This course covers Stress Buffer Application Framework, which involves establishing structured methodologies for applying prudential buffers and stress adjustments to borrower cash-flow estimates, repayment capacity calculations, and working capital exposure assessments, within Working Capital – Consumer Credit. It applies to accounts requiring structured assessment, clear boundary definition, and independent review before any credit action is finalized.
It evaluates key dimensions such as affordability assumptions used in repayment assessment, surplus estimation methodologies, calibration of limits against stressed cash-flow scenarios, and utilisation monitoring to detect emerging repayment pressure, with each requiring independent validation and documented rationale to ensure that sanctioned exposures remain resilient under adverse business, income, or liquidity conditions.

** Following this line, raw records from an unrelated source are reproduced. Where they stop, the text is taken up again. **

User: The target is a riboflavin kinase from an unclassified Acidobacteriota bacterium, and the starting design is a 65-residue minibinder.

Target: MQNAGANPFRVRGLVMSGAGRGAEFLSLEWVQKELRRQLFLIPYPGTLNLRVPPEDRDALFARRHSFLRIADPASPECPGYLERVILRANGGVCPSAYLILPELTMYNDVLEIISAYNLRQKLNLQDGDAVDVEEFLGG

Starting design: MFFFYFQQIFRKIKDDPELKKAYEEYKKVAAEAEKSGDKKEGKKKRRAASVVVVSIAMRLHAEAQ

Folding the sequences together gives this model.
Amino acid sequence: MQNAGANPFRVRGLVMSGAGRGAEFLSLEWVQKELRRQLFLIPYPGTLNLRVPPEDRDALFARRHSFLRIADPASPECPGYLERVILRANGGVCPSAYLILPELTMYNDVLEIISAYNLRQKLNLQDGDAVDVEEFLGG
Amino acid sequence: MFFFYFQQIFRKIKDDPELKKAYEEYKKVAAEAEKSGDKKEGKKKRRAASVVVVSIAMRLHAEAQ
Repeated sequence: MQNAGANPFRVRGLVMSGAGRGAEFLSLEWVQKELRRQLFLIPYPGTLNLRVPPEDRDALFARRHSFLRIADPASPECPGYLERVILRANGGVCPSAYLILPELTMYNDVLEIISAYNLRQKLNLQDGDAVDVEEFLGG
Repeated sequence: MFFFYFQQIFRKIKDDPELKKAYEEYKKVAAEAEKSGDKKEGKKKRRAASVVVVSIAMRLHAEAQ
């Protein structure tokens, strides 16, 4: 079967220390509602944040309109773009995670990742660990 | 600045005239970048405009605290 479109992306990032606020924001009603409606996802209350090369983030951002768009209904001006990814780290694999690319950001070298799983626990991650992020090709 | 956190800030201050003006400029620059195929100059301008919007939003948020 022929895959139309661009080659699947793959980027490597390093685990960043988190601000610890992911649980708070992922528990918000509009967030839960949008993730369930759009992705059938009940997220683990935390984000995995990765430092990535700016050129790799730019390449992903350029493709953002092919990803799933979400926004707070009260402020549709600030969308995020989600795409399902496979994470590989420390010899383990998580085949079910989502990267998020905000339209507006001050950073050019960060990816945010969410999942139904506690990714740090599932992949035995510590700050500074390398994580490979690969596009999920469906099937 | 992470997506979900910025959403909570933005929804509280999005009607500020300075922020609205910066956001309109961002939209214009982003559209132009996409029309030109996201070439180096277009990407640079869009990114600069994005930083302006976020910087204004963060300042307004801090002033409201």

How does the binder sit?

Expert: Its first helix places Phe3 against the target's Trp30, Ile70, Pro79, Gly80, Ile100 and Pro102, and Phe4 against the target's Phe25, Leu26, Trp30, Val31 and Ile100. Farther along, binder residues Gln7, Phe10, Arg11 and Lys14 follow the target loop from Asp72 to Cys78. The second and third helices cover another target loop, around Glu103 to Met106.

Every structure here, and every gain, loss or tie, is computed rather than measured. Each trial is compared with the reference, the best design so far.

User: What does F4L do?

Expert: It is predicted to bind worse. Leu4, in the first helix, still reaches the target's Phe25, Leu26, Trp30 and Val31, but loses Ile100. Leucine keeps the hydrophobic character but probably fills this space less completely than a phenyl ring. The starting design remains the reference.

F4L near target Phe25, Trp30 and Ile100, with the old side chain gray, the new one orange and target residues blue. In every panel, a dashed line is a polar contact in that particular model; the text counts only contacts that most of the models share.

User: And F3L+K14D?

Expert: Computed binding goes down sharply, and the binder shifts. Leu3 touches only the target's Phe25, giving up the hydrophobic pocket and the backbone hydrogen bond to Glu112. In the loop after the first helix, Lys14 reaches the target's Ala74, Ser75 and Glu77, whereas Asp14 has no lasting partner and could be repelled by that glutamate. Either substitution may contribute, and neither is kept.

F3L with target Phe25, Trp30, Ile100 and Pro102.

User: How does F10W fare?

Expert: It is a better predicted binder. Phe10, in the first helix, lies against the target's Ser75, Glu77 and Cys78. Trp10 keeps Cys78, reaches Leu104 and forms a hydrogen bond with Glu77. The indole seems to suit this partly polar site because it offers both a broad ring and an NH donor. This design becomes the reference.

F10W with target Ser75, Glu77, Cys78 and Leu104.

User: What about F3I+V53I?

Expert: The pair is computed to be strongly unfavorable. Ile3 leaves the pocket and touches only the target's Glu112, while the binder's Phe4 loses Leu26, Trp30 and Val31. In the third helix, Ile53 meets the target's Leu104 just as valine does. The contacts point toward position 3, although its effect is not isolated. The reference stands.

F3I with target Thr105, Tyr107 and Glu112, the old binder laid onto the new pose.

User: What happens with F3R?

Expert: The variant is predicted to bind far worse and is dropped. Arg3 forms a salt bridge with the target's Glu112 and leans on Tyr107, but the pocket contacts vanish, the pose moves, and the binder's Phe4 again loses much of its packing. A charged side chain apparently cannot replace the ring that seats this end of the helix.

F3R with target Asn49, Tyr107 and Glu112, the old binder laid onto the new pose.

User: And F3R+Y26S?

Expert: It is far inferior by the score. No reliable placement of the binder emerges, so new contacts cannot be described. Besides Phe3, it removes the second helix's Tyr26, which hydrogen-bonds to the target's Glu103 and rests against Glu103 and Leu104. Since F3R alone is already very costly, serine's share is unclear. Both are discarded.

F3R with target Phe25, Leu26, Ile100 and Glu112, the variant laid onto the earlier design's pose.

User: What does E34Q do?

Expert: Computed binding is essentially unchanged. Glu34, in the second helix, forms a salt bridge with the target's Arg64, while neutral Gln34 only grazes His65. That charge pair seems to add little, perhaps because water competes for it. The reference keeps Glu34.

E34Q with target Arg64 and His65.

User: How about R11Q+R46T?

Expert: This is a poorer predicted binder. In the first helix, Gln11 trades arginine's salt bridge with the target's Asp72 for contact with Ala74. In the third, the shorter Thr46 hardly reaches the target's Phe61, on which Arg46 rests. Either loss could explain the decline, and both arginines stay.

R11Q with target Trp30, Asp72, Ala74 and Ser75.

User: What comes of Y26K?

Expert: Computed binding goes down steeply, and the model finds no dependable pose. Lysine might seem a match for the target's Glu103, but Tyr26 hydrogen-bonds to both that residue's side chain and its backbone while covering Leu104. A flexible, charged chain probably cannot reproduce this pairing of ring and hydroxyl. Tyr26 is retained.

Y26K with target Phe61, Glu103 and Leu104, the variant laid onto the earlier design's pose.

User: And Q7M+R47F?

It is distinct from portfolio diversification strategy, as it focuses on structured identification and application of borrower-level stress adjustments and repayment buffers within exposure assessment frameworks, rather than broader portfolio allocation or diversification decisions—each governed by separate evidence standards, ownership, and approval authority.
Within Affordability, Surplus & Stress Buffers, the senior credit leader sets portfolio limits, governs exception criteria, and drives strategic alignment across the Working Capital – Consumer Credit function, directly influencing escalation scope and credit committee prioritization.